* **Problem details**
In the records that follow, find each line with "binding" and pull it out.

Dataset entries
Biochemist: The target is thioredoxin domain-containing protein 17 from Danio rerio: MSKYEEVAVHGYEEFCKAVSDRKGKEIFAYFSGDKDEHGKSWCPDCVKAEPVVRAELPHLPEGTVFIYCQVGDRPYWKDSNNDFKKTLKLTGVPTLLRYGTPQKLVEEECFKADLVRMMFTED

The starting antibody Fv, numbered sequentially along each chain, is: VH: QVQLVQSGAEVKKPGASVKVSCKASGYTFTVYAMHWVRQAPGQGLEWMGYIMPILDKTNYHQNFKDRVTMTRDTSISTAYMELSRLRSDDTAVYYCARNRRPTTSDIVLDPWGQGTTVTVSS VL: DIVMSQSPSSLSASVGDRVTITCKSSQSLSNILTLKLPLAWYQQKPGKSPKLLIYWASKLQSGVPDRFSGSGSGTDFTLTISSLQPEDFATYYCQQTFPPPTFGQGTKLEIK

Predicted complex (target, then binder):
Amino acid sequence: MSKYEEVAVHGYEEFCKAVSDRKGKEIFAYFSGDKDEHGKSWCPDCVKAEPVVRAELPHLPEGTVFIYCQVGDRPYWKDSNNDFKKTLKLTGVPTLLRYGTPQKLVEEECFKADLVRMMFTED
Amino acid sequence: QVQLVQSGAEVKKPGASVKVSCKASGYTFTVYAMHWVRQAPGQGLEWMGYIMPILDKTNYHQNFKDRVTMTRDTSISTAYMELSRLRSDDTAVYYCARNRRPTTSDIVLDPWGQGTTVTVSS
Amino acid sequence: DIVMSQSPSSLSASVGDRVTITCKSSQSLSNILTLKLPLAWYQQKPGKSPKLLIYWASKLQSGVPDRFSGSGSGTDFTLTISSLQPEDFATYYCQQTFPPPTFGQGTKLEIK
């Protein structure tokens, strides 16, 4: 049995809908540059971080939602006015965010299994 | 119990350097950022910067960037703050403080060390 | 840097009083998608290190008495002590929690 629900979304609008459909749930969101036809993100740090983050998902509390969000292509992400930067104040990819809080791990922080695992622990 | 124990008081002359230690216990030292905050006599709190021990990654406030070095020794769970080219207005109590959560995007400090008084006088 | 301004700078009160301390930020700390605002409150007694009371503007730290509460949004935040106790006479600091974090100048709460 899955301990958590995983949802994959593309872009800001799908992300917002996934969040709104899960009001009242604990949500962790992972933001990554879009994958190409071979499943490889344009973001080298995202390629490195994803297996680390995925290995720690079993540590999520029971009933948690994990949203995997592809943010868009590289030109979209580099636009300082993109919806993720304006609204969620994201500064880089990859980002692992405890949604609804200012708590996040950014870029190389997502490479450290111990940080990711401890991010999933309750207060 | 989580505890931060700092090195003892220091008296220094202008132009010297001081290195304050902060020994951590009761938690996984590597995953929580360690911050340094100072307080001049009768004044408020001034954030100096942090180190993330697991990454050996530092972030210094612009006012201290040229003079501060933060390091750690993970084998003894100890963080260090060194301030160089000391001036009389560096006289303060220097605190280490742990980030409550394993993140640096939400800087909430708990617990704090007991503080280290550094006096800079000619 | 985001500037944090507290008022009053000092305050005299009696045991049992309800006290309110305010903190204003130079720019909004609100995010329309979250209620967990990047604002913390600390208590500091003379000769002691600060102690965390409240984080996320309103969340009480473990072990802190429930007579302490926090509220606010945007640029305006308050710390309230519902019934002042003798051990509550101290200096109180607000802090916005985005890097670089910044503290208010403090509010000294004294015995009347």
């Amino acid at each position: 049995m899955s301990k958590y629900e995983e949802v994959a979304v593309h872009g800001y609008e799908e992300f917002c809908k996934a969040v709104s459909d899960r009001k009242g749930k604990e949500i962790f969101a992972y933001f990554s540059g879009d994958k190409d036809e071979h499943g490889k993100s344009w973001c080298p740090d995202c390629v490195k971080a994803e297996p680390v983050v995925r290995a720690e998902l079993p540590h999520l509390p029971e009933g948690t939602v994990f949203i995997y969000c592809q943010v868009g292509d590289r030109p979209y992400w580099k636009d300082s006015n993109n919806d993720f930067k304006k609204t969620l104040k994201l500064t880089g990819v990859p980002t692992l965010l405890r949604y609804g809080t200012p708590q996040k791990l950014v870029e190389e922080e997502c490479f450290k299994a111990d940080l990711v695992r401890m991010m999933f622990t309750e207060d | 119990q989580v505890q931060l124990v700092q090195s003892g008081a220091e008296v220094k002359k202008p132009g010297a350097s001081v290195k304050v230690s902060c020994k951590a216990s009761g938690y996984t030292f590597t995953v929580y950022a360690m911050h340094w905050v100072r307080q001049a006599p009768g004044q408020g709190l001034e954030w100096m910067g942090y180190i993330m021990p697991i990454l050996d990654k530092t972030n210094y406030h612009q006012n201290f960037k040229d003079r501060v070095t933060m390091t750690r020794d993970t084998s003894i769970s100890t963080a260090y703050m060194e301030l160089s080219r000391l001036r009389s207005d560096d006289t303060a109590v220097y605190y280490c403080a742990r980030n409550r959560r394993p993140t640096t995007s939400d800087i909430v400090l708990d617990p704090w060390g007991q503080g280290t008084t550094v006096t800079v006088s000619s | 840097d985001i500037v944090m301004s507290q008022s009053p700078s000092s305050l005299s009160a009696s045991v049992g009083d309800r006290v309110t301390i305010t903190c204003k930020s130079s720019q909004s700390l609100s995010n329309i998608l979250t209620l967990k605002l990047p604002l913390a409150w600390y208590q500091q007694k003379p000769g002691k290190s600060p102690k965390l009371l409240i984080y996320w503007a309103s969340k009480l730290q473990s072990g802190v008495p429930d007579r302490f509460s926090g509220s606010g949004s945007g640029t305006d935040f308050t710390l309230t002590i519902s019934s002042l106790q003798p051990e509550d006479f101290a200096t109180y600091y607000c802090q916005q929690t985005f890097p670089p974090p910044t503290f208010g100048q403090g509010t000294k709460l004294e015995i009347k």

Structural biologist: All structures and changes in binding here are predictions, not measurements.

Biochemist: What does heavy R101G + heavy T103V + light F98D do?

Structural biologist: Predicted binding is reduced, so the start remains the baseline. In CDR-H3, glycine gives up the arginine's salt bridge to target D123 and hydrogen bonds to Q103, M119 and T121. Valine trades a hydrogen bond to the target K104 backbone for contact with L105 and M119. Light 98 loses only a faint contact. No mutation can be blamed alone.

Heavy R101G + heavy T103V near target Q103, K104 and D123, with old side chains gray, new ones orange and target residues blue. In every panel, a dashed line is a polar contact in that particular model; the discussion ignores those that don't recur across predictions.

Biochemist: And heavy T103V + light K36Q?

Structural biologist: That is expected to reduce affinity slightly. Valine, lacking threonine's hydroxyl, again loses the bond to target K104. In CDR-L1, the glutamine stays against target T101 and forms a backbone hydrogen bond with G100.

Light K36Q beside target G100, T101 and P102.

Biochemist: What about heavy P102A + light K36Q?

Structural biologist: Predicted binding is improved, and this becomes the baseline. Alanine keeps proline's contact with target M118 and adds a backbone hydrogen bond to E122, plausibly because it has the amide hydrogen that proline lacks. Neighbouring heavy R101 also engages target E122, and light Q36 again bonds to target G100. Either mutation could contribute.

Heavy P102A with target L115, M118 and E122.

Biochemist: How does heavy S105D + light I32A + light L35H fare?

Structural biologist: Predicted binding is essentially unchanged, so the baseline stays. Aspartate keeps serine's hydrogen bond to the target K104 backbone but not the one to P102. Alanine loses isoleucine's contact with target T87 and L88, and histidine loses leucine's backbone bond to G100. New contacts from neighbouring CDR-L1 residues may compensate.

* **Written response**
Structural biologist: All structures and changes in binding here are predictions, not measurements.
Structural biologist: Predicted binding is reduced, so the start remains the baseline. In CDR-H3, glycine gives up the arginine's salt bridge to target D123 and hydrogen bonds to Q103, M119 and T121. Valine trades a hydrogen bond to the target K104 backbone for contact with L105 and M119. Light 98 loses only a faint contact. No mutation can be blamed alone.
Structural biologist: Predicted binding is improved, and this becomes the baseline. Alanine keeps proline's contact with target M118 and adds a backbone hydrogen bond to E122, plausibly because it has the amide hydrogen that proline lacks. Neighbouring heavy R101 also engages target E122, and light Q36 again bonds to target G100. Either mutation could contribute.
Structural biologist: Predicted binding is essentially unchanged, so the baseline stays. Aspartate keeps serine's hydrogen bond to the target K104 backbone but not the one to P102. Alanine loses isoleucine's contact with target T87 and L88, and histidine loses leucine's backbone bond to G100. New contacts from neighbouring CDR-L1 residues may compensate.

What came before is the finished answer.